I realize, finally, what it’s been like in his head all this time, how if this is what has been in there, in its most loud and central form, roaring over every part of his mind … it would unmake him. How it started slowly and came on bigger. That he felt it on O‘ahu while I didn’t, that there’s something Kaui felt, too, something that she awakened on the porch, her and Noa’s ‘ukulele, and now here we are. She unlocked it. This place, this land, unlocked it. A wall of chanting sound storming over everything else, a demand from the island to be realized—no, released—this way. This is just the start, isn’t it, but this is everything, all of it from the beginning. Stick me in the heart with a spear, the way I understand Nainoa for the first time. It must have been so lonely, all his life, with all of this.

“Augie,” I whisper.

“What?”

“Right now,” I say, “is it you?”

“I don’t understand,” he says, but I don’t need him to answer. I can see. Oh my Augie, I kiss him. Push right into him and feel his chest, the way the muscle has thinned to a shallow dish over ridged bone, but still it thuds with blood and breath—I press mine against his, and our teeth click as I shift my mouth over my Augie, let my lips slide sloppy into place, us breathing together. He’s here right now, all of him, and it is enough. Something is released.

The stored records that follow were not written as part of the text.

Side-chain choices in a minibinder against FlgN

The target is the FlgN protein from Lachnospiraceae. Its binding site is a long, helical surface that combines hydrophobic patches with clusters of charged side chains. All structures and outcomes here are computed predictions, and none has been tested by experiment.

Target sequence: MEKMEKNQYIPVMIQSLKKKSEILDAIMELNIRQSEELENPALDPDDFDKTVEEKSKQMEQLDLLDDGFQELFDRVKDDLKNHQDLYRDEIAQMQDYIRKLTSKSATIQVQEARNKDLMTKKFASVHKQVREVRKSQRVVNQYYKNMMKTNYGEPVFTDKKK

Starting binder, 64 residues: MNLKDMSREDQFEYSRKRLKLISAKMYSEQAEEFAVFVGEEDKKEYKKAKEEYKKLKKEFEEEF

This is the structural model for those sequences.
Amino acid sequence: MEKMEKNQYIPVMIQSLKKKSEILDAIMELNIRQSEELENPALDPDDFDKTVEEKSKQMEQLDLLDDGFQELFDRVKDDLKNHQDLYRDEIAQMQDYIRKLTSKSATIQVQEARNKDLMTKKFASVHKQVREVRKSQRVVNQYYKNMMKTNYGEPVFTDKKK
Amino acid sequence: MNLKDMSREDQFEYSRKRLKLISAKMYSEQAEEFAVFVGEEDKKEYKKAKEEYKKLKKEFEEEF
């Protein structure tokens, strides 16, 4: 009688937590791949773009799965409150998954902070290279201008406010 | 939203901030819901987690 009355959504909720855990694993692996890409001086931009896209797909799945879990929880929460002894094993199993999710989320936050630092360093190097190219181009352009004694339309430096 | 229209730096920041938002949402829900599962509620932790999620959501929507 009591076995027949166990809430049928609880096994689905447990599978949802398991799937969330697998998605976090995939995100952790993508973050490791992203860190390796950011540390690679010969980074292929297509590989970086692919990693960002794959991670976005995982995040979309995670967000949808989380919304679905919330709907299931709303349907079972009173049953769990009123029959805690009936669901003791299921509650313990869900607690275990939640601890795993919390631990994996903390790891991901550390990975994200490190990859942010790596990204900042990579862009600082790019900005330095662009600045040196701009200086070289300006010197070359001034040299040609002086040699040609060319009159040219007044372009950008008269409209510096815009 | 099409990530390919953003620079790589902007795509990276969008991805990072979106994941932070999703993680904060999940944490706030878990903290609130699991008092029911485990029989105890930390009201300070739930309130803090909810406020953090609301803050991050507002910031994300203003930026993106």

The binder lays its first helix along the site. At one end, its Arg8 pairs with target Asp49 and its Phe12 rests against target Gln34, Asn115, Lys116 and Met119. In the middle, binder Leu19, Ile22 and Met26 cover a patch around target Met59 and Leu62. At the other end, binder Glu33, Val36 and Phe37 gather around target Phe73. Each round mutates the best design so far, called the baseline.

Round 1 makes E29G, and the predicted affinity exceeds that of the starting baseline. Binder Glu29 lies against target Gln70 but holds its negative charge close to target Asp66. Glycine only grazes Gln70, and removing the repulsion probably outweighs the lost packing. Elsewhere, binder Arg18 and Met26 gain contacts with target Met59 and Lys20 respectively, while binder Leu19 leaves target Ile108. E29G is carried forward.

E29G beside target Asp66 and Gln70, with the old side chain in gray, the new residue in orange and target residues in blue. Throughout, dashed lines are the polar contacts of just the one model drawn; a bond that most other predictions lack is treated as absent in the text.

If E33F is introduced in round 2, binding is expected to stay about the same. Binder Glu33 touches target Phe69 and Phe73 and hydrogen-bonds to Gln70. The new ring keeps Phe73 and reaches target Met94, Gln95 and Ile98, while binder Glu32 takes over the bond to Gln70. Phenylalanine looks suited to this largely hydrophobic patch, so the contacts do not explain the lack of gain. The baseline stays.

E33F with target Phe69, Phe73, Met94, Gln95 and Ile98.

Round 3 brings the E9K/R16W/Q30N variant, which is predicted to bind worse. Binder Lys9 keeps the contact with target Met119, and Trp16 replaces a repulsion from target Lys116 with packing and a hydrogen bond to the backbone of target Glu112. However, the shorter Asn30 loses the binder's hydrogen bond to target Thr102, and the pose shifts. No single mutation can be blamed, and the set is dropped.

“Oh my God,” I say, pulling back from the kiss, and I laugh. “Your breath stinks.”

 

 

38

 

 

KAUI, 2009


Honoka‘a

We beat our run out on the road. And the road it beats us back. The chopping pattern of our running shoes on the blacktop, me and Dad on our eighth mile, and with each stride the earth drives back into our bones and muscles. Sugarcane and eucalyptus scroll by and occasionally, farther out in the fields, there are rust-cancered mill houses and zinc storage-sheds getting swallowed by leaves. Scrubby green unused farmland tilts down toward the faraway cliffs. Okay, and then beyond, the blue ocean flickers with whitecaps from the trade winds. We keep running and we keep hurting, right? Through our toe bones. Through the knots of our calves and the stiff bands of our thighs. All the way up through our bellies goes the beat. Tff tff tff is the sound. Each time we stride now there’s a sort of gasping from both of our throats. I bet that’s the wrong way to run, losing breath like that. But I don’t care about being wrong. Or losing breath. I just want to go.

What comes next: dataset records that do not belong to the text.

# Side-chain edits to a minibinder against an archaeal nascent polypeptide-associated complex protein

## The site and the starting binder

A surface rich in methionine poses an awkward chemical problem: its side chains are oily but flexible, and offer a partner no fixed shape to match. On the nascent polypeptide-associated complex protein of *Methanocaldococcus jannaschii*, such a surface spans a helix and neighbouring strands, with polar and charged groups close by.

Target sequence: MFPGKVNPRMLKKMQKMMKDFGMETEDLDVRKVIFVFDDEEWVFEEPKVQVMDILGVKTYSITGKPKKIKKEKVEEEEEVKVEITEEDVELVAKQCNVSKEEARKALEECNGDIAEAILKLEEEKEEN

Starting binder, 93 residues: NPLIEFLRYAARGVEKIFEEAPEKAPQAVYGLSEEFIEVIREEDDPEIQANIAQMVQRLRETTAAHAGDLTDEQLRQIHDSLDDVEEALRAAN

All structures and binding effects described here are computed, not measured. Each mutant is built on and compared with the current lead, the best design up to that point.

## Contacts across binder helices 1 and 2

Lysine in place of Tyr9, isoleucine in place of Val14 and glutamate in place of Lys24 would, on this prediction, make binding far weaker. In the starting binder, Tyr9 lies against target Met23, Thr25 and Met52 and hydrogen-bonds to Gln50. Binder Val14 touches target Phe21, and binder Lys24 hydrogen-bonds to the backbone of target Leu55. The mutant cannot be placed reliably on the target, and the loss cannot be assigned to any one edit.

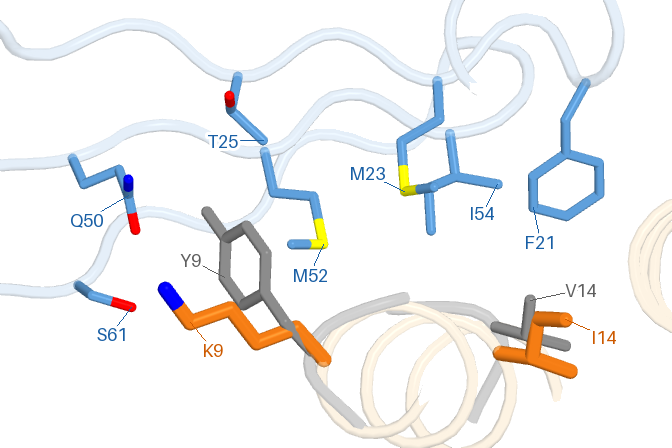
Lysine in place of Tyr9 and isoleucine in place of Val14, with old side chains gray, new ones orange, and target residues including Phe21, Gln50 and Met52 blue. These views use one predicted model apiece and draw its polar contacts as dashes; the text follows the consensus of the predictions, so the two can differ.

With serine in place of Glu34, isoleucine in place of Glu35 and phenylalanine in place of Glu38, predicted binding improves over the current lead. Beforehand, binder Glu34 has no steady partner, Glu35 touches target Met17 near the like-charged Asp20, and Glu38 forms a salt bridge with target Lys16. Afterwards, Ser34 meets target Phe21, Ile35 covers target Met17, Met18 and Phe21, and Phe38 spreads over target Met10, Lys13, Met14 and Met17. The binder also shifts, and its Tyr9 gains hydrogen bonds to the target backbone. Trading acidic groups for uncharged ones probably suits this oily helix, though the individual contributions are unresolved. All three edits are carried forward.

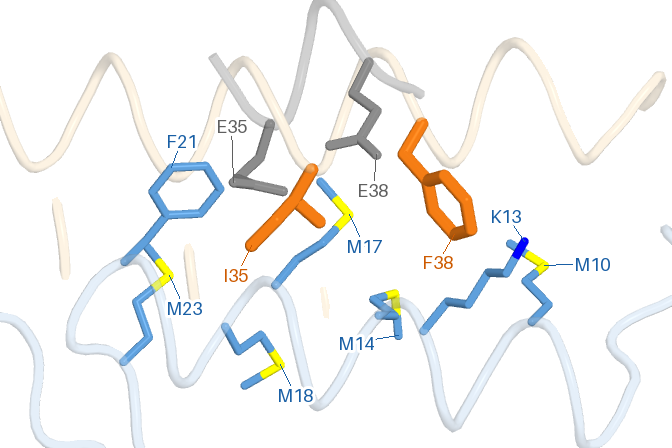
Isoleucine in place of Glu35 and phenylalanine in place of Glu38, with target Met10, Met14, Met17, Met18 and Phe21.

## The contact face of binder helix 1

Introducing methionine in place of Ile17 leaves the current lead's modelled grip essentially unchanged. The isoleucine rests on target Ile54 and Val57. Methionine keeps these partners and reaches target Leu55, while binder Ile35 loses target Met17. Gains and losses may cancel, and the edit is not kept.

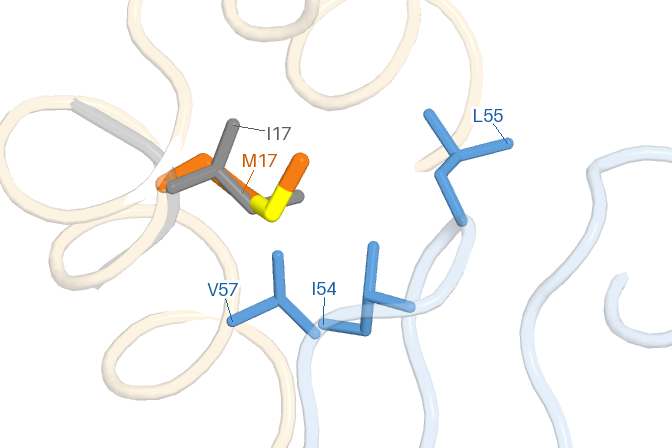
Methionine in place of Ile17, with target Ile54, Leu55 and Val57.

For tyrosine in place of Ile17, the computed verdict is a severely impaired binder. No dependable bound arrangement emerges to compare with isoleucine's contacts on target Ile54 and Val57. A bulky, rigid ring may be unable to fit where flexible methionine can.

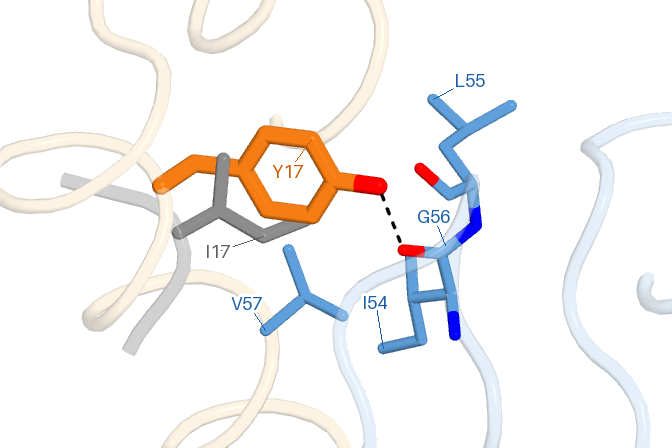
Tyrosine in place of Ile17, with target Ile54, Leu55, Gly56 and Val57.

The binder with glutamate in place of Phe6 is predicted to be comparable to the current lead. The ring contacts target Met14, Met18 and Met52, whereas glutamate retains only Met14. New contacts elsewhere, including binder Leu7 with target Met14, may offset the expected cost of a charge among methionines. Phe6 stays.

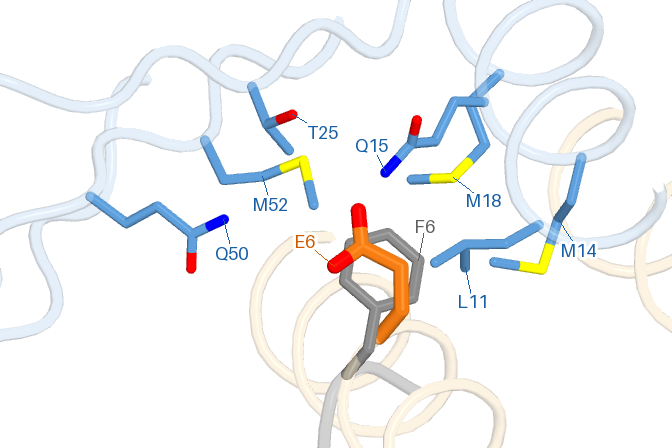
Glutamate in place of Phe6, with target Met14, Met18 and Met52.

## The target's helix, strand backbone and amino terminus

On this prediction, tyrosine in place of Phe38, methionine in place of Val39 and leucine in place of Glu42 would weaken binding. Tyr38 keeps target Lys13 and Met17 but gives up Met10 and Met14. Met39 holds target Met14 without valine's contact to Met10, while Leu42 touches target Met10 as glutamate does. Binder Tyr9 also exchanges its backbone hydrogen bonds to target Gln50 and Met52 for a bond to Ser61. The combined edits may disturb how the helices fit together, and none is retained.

Okay, still running, me and Dad, just like we did at the start when I came home. Back when I figured maybe just running would make him better. You run hard enough and long enough and everything inside is muted under the torrent of your body moving blood and oxygen and your head buzzes bright. Back when I first came home I was ready to get lost with Dad. And I did some days. Some nights.

Then the hurt unlocked itself, Dad and the land. Now whole days go where he’s like he was before. There’s no muttering, okay? There’s no set of staring eyes, as empty as the rusted sheds we’re running past. There’s no shitting himself or wandering off into the dark green. No. We have all of him now: Pull my finger, he ordered at dinner on Saturday. And after our run yesterday morning he said: I been running so hard I think your mom gonna die.

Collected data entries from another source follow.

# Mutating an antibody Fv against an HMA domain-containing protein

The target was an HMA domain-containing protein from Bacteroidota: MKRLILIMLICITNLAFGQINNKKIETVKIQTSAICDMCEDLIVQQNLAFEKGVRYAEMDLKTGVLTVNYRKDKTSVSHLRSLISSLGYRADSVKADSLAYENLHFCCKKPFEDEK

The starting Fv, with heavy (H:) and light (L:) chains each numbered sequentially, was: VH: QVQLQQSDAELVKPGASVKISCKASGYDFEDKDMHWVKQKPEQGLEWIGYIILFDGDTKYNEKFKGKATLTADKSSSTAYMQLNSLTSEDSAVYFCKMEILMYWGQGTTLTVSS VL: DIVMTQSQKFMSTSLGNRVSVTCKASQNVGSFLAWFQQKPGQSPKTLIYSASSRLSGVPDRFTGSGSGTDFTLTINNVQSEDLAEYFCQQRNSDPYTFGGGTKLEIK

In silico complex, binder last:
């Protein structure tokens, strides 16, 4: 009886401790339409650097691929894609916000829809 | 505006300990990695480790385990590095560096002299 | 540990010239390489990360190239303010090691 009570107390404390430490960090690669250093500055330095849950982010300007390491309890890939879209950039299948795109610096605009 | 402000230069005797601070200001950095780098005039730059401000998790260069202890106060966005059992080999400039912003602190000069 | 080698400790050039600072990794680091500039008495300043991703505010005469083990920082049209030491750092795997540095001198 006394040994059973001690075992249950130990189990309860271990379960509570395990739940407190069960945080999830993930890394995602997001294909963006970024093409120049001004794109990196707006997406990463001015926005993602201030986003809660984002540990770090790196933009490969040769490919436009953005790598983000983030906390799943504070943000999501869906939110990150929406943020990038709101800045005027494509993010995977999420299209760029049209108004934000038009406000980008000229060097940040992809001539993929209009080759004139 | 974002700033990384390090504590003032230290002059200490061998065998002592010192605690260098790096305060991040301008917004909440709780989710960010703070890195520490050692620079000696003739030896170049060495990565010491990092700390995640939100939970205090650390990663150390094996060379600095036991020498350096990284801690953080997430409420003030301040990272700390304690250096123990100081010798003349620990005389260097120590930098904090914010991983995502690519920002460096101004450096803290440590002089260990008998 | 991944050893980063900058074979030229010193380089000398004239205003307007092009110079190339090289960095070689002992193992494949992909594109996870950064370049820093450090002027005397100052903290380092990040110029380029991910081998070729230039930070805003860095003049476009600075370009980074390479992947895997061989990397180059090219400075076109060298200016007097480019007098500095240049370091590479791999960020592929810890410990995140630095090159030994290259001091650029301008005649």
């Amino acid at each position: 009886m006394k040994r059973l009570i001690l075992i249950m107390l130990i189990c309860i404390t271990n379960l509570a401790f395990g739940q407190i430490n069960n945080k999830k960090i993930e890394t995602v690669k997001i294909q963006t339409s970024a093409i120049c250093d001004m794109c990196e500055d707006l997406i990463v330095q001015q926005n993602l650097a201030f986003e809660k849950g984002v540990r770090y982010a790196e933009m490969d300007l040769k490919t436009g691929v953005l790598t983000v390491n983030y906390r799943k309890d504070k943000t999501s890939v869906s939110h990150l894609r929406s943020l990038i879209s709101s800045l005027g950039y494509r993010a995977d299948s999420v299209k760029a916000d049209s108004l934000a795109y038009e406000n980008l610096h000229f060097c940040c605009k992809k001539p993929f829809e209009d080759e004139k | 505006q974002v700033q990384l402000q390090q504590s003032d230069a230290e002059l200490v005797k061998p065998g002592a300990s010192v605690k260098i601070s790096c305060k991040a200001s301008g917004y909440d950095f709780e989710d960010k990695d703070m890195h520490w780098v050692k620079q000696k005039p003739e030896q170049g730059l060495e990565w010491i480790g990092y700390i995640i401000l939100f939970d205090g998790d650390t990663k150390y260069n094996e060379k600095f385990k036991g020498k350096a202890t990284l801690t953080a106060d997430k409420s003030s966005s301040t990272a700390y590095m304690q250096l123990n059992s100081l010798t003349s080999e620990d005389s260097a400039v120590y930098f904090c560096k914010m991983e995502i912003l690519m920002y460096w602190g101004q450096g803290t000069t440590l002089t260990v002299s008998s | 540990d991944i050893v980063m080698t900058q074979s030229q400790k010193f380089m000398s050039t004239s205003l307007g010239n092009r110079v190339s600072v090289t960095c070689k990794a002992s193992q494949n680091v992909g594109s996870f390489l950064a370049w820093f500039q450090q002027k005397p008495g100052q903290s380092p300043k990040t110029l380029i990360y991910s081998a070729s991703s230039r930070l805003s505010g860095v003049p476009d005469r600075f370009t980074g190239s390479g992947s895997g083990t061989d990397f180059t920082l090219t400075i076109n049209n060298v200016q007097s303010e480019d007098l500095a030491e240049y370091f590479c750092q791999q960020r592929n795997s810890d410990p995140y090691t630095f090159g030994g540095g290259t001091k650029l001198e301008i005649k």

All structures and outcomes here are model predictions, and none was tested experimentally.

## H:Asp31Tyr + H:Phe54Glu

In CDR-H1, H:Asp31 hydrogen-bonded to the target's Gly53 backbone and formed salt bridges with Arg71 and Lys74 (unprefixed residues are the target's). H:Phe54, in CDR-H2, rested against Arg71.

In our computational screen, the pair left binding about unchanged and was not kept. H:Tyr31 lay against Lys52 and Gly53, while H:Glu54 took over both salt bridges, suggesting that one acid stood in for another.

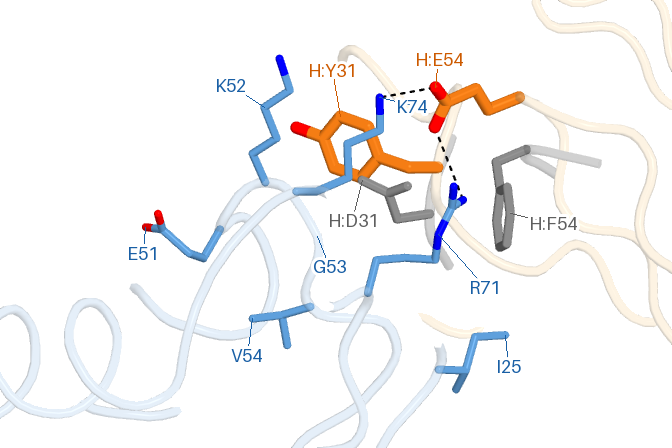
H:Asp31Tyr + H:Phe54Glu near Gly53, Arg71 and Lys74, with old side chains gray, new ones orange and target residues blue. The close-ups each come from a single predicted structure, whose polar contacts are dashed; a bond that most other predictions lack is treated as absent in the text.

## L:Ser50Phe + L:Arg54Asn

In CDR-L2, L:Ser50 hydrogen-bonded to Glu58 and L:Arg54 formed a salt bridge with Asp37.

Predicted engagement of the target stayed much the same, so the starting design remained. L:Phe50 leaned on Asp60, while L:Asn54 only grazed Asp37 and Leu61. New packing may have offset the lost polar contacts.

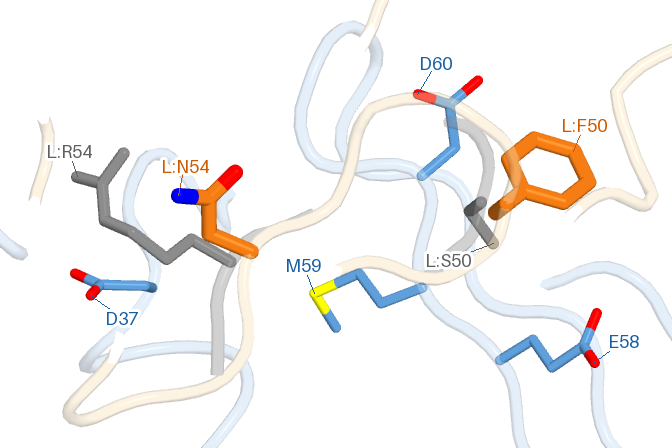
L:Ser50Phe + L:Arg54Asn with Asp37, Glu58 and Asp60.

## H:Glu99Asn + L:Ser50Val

Who, by the way. Mom. It hasn’t been since my hanabata days that I’ve seen her like she is now. For a while a part of her had given up. She’d lost everything and was only continuing to wake up because it’s what she’d always done. Or maybe she thought there was something in Dean and me that she could live for. I don’t know about that. But I do know Noa will always be her favorite; it wasn’t even about Noa, really, or at least not just the person. For Mom, Noa was a son but he was also the legends that came with him. How those contracted everything that hurt us—the broke years, the move to the city, the shit jobs she and Dad had—into a single point of purpose. And that purpose was so big she didn’t have to understand it to know she had an important part to play. Big destiny is a thing you get drunk on.